What you will do
Identify and pull out each line of the entries in which "residues" occurs.

Excerpted data below:

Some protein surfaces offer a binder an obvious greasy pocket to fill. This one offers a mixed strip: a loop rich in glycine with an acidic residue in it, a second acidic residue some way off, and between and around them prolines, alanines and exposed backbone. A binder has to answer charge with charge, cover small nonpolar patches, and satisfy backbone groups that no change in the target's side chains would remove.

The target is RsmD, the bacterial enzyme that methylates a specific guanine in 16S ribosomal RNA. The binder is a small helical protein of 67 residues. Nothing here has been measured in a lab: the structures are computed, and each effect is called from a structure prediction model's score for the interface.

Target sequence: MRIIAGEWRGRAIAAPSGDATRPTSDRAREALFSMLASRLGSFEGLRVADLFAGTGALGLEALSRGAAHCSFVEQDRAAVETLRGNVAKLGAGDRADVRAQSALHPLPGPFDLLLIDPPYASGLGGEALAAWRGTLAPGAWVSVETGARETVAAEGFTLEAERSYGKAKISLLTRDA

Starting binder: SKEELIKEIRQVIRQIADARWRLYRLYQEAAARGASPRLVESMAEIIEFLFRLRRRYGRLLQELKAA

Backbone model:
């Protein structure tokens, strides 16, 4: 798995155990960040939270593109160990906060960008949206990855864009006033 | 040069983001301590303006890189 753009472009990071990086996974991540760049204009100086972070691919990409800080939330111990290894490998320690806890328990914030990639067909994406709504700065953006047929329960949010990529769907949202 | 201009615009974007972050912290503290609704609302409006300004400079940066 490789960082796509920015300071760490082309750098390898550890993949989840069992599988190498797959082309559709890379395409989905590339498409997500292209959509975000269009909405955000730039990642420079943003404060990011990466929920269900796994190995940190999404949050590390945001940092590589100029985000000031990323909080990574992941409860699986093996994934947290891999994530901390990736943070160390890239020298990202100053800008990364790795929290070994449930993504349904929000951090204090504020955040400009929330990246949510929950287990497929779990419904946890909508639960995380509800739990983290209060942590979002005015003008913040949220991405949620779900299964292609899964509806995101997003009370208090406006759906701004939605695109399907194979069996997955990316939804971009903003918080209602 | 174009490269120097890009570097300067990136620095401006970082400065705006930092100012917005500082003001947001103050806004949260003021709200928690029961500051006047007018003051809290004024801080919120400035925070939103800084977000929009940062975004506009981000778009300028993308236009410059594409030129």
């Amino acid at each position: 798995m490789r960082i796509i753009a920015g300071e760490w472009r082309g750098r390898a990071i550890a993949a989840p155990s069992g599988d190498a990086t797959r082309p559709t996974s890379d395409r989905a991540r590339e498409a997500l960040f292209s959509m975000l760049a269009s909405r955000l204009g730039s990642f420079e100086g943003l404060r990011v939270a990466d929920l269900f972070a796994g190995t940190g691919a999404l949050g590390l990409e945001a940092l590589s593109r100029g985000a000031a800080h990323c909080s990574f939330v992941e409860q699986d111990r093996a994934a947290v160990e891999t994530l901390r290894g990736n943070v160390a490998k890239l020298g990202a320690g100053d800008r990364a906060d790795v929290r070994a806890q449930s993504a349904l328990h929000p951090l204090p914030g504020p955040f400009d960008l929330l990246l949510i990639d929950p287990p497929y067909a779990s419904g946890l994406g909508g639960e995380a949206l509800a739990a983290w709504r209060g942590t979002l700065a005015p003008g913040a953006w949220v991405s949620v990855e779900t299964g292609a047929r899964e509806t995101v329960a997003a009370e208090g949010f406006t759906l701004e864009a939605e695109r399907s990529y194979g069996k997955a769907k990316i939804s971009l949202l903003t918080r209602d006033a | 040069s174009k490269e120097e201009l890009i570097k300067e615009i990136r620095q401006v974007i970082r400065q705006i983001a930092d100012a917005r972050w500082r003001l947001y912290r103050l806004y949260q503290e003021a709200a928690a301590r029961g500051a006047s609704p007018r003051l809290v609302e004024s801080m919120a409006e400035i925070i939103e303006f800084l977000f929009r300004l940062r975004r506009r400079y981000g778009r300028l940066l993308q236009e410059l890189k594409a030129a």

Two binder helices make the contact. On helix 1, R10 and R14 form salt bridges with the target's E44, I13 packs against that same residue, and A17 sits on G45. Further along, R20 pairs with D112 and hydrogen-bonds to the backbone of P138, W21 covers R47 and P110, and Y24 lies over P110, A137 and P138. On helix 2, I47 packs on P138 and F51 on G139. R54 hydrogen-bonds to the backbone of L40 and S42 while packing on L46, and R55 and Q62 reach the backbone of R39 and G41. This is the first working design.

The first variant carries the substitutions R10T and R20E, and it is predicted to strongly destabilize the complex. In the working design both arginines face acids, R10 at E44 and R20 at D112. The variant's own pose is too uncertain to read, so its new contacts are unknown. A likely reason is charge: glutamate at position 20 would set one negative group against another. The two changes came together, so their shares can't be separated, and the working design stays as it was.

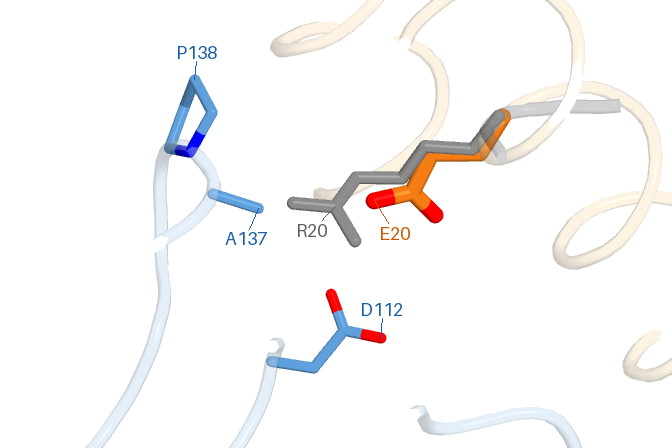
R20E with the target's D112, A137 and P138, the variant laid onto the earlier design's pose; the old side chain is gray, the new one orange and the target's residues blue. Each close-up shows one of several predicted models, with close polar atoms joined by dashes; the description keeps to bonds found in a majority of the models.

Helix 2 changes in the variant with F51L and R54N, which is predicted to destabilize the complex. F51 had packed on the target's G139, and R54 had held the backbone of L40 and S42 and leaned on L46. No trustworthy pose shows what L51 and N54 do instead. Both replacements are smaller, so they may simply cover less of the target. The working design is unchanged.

End of Excerpted data.
Excerpted data below:

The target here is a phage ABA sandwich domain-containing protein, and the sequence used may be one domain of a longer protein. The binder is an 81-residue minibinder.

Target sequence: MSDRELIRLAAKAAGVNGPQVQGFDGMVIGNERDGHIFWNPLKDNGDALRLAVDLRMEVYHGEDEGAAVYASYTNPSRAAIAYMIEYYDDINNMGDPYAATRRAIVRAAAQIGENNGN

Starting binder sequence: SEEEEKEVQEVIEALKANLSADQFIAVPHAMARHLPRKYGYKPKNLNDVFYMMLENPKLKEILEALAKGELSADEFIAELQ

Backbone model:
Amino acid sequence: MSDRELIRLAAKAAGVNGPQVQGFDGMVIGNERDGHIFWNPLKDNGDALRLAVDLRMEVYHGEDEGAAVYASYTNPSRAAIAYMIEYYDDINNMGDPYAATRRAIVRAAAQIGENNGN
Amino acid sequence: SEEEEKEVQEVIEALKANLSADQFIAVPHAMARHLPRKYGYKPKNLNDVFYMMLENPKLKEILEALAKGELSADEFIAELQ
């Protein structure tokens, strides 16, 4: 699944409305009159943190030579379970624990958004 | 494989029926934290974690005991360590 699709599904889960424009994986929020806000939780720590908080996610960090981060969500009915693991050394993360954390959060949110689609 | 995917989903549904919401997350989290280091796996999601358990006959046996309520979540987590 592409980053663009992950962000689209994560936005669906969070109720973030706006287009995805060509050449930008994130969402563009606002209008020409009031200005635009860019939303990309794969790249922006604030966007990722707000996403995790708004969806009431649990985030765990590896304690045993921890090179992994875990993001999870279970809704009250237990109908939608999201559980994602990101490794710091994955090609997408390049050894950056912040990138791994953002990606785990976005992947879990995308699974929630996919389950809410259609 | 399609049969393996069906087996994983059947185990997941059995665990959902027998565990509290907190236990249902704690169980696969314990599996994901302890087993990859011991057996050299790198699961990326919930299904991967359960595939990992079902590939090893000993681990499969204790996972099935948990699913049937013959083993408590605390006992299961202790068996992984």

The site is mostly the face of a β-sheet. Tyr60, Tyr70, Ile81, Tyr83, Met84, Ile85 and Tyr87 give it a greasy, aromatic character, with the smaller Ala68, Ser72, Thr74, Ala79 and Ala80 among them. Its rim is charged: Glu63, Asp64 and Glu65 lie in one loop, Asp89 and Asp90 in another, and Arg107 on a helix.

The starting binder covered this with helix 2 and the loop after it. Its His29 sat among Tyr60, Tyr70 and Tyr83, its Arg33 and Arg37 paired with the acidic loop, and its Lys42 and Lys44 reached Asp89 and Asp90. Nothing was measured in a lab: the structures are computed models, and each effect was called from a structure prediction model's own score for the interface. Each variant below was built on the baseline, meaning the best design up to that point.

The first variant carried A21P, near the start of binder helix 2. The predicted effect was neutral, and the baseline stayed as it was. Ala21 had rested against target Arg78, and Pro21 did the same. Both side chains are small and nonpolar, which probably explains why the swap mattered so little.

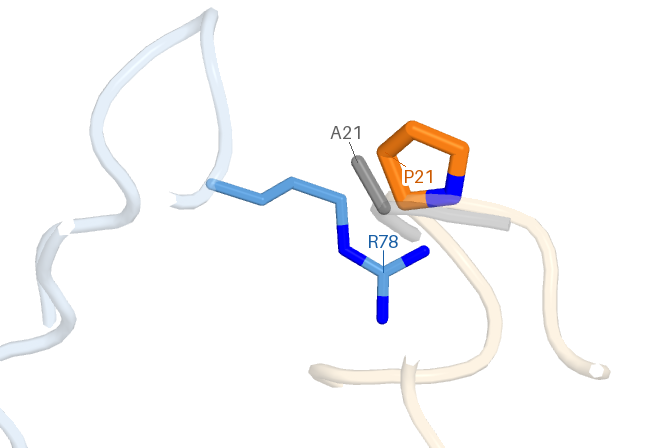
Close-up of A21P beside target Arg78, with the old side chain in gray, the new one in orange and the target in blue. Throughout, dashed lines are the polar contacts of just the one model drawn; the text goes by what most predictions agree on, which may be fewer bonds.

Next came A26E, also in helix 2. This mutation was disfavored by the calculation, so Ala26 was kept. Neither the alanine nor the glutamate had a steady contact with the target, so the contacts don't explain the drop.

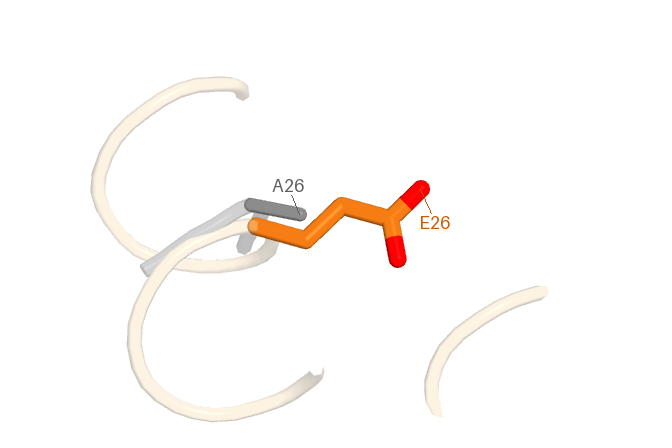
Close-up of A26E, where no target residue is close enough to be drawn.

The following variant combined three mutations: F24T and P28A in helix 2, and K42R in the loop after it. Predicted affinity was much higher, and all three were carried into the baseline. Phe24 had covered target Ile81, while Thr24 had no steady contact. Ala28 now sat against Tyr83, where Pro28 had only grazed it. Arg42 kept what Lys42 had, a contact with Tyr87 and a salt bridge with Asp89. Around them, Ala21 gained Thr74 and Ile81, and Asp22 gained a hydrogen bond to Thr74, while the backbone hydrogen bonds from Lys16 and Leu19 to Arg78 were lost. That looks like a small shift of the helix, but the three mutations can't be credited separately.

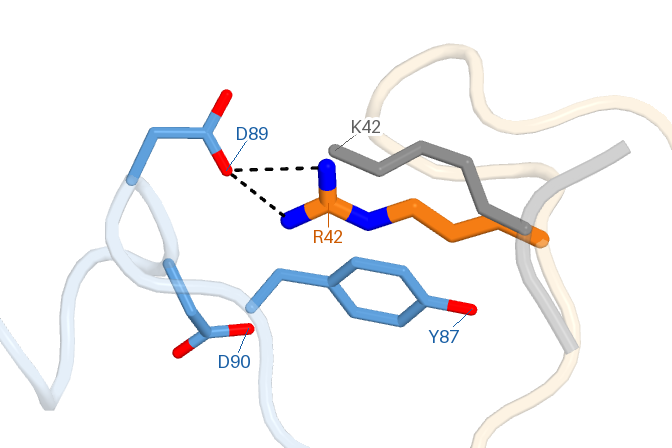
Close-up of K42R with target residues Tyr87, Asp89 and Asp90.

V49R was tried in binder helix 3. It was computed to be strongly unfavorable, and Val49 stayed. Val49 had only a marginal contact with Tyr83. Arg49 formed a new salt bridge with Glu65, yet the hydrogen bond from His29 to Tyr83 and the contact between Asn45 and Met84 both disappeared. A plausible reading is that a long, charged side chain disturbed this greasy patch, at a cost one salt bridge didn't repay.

End of Excerpted data.

Answer space
The target is RsmD, the bacterial enzyme that methylates a specific guanine in 16S ribosomal RNA. The binder is a small helical protein of 67 residues. Nothing here has been measured in a lab: the structures are computed, and each effect is called from a structure prediction model's score for the interface.
R20E with the target's D112, A137 and P138, the variant laid onto the earlier design's pose; the old side chain is gray, the new one orange and the target's residues blue. Each close-up shows one of several predicted models, with close polar atoms joined by dashes; the description keeps to bonds found in a majority of the models.
Close-up of K42R with target residues Tyr87, Asp89 and Asp90.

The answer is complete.